From the line containing "R102->W and Y106->R" through the final line of the records, reproduce every line exactly.
___ INFORMATION PROVIDED ___
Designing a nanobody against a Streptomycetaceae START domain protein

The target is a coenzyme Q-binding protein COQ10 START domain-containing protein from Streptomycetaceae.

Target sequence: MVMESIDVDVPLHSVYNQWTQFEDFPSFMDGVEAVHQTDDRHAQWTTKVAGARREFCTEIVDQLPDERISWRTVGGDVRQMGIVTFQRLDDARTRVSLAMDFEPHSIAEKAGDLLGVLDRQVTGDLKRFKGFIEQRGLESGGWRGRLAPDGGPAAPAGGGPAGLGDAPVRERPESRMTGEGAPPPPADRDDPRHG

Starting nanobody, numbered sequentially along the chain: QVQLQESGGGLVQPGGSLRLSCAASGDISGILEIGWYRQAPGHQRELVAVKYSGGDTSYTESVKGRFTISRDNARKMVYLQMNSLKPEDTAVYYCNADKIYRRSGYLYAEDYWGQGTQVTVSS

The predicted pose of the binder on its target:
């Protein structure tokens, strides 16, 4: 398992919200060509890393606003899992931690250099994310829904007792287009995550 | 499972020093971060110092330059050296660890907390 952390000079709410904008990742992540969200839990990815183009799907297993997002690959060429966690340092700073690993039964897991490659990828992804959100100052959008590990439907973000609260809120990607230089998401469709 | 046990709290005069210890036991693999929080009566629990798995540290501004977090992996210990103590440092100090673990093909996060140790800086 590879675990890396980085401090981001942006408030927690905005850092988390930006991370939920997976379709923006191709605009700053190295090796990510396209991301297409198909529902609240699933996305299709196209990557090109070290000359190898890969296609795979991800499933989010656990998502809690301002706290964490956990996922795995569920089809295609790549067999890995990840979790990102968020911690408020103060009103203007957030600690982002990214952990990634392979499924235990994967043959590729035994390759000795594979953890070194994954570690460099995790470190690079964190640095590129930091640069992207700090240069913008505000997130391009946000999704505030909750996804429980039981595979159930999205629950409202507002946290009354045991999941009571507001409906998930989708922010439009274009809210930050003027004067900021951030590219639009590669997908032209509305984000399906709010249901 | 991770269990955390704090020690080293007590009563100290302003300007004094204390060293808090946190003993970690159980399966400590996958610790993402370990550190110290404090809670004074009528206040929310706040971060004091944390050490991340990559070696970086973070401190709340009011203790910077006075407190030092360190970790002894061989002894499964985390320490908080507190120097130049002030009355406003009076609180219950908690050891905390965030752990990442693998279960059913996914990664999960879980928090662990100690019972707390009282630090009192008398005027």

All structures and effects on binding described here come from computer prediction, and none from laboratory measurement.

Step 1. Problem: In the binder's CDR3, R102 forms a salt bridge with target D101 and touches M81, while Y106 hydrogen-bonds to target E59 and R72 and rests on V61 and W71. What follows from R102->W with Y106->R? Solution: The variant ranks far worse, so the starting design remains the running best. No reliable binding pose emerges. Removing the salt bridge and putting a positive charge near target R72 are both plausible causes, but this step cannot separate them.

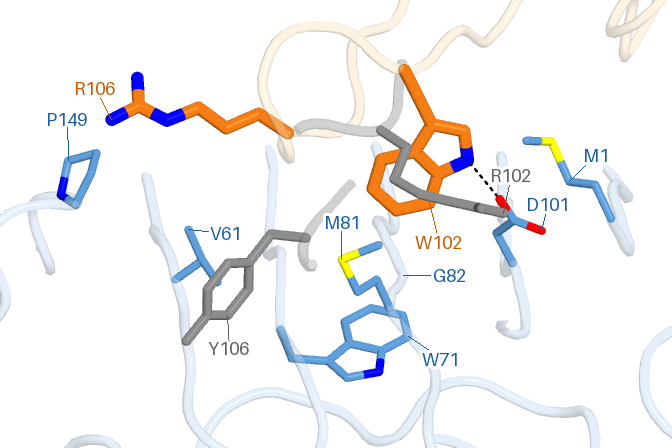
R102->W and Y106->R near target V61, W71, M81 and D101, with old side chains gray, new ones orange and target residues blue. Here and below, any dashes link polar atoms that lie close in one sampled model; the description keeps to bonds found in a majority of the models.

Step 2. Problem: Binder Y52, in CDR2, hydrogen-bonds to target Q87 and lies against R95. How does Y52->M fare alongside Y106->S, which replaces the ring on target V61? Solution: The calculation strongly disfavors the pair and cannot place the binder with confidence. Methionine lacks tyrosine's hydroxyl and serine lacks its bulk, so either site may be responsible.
___
▸ **EXERCISE OUTPUT**
R102->W and Y106->R near target V61, W71, M81 and D101, with old side chains gray, new ones orange and target residues blue. Here and below, any dashes link polar atoms that lie close in one sampled model; the description keeps to bonds found in a majority of the models.

Step 2. Problem: Binder Y52, in CDR2, hydrogen-bonds to target Q87 and lies against R95. How does Y52->M fare alongside Y106->S, which replaces the ring on target V61? Solution: The calculation strongly disfavors the pair and cannot place the binder with confidence. Methionine lacks tyrosine's hydroxyl and serine lacks its bulk, so either site may be responsible.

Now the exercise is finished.